The foregoing description is only a preferred embodiment of the present utility model, and is not intended to limit the technical scope of the present utility model, so any minor modifications, equivalent changes and modifications made to the above embodiments according to the technical principles of the present utility model are still within the scope of the technical solutions of the present utility model.

Claims (9)

1. A rotationally positionable conductive connector, characterized by: comprises a fixed shell, a rotor body, a conductive ring, an electrode contact piece and a positioning spring piece; the fixed shell is internally provided with a cavity; the rotor body is rotatably arranged in the cavity and extends out of the fixed shell, a convex ring is arranged on the rotor body, the convex ring and the rotor body are coaxially arranged, and a plurality of positioning tooth grooves are formed on the peripheral side surface of the convex ring at intervals; the number of the conducting rings is one or more, the conducting rings are arranged on the rotor body at intervals and all rotate along with the rotor body, and the conducting rings and the rotor body are coaxially arranged; the electrode contact pieces are one or more and are fixed in the fixed shell at intervals, each electrode contact piece is provided with an elastic contact part, and the elastic contact parts elastically abut against the corresponding conductive rings; the positioning elastic sheet is fixed in the fixed shell, and is provided with an elastic convex part which is elastically propped against the corresponding positioning tooth slot.

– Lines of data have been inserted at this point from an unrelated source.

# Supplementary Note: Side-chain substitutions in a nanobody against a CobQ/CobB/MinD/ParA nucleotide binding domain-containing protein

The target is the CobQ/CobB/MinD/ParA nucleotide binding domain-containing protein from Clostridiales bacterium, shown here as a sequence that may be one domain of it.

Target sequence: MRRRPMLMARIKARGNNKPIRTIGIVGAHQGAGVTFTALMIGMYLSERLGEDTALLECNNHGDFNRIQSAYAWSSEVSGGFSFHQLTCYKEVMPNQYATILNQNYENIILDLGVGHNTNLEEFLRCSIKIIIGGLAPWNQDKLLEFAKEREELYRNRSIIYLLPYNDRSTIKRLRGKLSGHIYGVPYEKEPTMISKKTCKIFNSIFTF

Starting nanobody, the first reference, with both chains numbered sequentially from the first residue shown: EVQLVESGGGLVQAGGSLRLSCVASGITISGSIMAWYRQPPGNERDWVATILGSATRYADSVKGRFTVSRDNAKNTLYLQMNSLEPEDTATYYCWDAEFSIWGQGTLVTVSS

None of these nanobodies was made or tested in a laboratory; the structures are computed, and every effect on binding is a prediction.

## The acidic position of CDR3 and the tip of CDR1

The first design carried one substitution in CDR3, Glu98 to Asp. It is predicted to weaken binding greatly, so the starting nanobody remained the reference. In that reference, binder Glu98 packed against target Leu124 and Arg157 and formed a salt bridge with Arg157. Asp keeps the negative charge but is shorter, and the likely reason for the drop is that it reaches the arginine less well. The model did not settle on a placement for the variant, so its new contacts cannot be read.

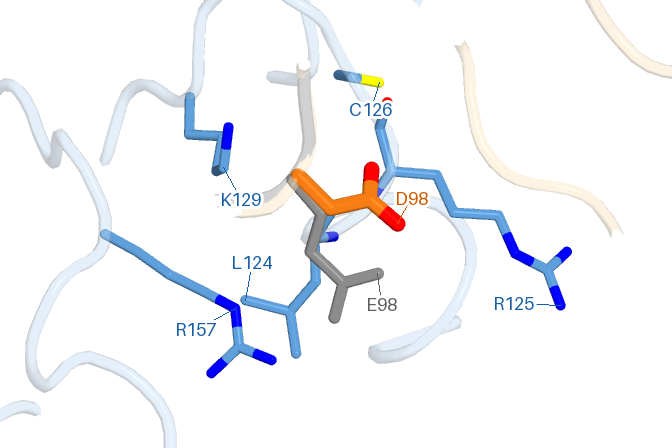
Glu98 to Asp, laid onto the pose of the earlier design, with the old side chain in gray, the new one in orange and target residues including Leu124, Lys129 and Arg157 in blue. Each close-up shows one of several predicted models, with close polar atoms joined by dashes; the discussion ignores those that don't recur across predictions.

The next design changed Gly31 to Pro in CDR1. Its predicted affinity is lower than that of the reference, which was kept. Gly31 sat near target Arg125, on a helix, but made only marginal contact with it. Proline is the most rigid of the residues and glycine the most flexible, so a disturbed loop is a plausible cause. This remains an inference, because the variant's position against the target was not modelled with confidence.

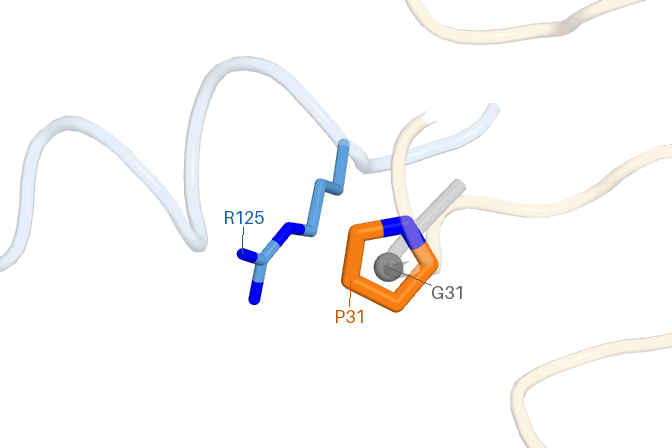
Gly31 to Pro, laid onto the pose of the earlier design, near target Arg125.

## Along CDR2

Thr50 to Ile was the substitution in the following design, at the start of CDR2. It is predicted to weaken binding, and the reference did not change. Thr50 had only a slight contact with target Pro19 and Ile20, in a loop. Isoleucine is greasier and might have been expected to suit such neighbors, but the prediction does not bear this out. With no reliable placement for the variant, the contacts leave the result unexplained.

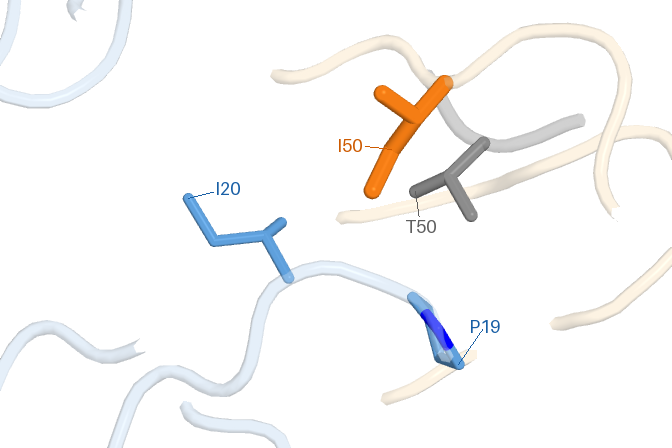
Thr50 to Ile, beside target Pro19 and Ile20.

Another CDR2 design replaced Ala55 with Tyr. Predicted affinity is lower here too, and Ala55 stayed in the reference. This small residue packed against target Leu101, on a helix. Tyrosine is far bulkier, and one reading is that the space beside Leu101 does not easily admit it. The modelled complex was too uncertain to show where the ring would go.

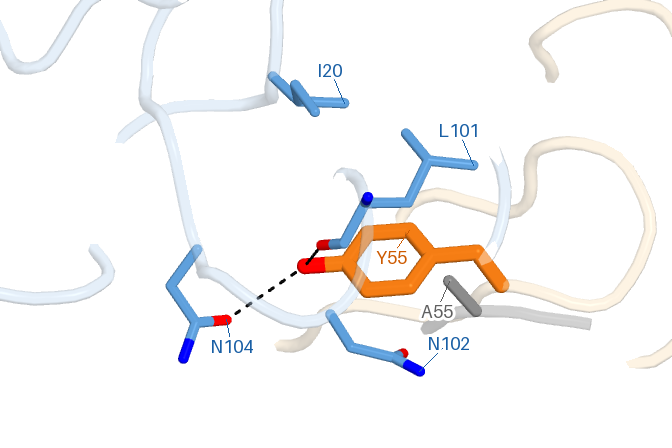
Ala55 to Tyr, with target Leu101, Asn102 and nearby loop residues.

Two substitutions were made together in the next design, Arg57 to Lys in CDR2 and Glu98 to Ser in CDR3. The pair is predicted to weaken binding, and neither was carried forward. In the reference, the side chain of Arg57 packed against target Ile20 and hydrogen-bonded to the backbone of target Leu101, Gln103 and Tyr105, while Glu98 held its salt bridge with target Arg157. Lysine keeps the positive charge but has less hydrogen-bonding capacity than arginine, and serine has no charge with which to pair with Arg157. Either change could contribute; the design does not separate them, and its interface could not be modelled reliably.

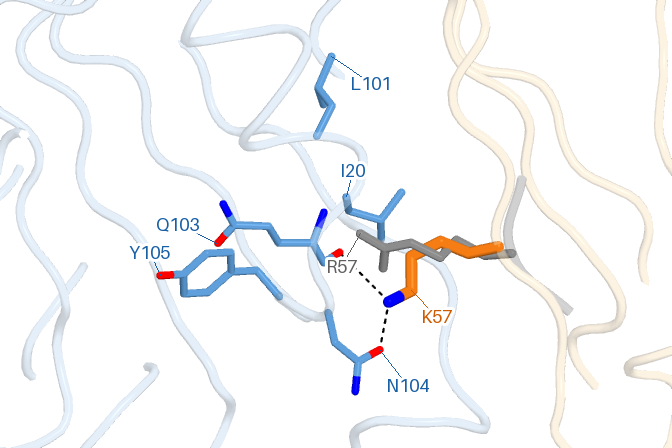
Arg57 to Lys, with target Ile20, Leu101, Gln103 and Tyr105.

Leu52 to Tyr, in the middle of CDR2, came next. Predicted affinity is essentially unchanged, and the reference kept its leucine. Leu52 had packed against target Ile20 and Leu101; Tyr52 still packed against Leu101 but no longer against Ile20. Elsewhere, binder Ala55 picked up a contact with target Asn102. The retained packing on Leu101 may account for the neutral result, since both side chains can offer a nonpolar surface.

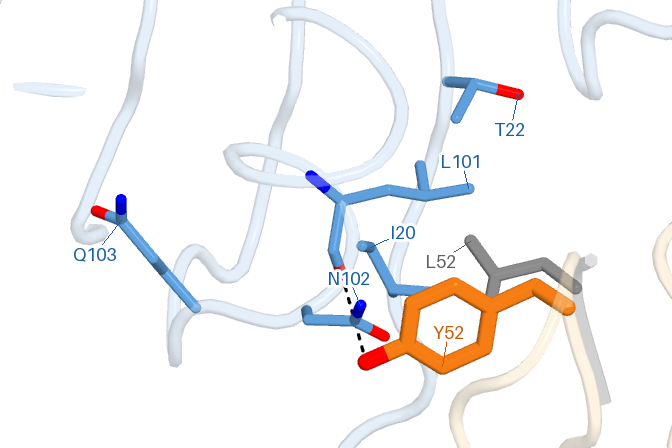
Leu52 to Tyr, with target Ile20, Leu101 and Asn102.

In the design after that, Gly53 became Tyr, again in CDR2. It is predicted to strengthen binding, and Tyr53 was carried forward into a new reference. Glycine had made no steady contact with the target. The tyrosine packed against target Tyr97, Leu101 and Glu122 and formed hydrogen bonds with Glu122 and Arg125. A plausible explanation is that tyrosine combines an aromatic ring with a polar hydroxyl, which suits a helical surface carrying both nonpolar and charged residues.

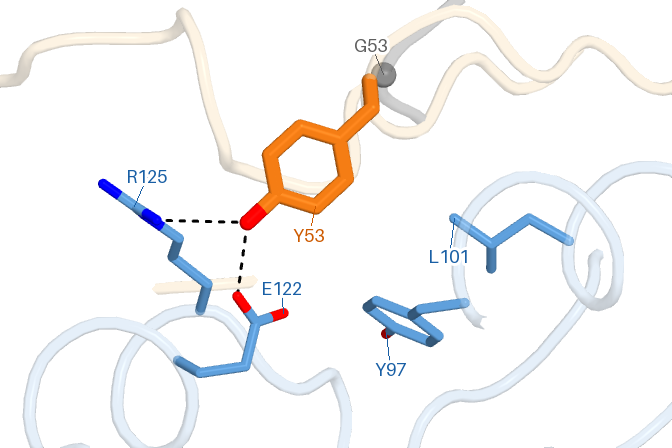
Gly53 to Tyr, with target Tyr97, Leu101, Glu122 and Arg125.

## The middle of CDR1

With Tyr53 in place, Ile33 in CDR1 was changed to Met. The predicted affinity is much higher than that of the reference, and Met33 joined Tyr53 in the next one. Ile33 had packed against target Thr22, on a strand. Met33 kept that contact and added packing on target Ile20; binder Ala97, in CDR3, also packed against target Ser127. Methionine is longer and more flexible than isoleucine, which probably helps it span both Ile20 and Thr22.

2. The rotationally positionable conductive connector of claim 1, wherein: the convex ring radially expands and integrally extends on the rotor body.

3. The rotationally positionable conductive connector of claim 2, wherein: the number of the conducting rings is one or more, the conducting rings are respectively positioned on one side or two sides of the convex ring, and the number of the electrode contact pieces is one or more.

4. The rotationally positionable conductive connector of claim 1, wherein: the conducting ring is fixedly inlaid and molded with the rotor body, the conducting ring is electrically connected with a rotor wire, and the rotor wire is inlaid and molded in the rotor body and extends out of the end part of the rotor body.

5. The rotationally positionable conductive connector of claim 1, wherein: the fixing shell comprises an outer shell body and two half shell bodies, the two half shell bodies are spliced with each other to form the cavity, and the two half shell bodies and the outer shell body are fixed together through insert molding.

6. The rotationally positionable conductive connector of claim 5, wherein: the electrode contact is clamped between the two half shells, and the electrode contact extends to form a connecting pin which penetrates through the outer side face of the outer shell and extends outwards.

7. The rotationally positionable conductive connector of claim 5, wherein: the two half shells are internally provided with fixing grooves, each fixing groove is embedded with the positioning elastic piece, one or more positioning elastic pieces are symmetrically arranged, and elastic protruding parts on one or more positioning elastic pieces elastically prop against corresponding positioning tooth grooves.

8. The rotationally positionable conductive connector of claim 1, wherein: two elastic contact parts are punched on each electrode contact piece, and the two elastic contact parts are splayed and propped against the outer surface of the conductive ring.

9. The rotationally positionable conductive connector of claim 1, wherein: the tail end of the elastic contact part is provided with a contact point which is propped against the outer surface of the conductive ring.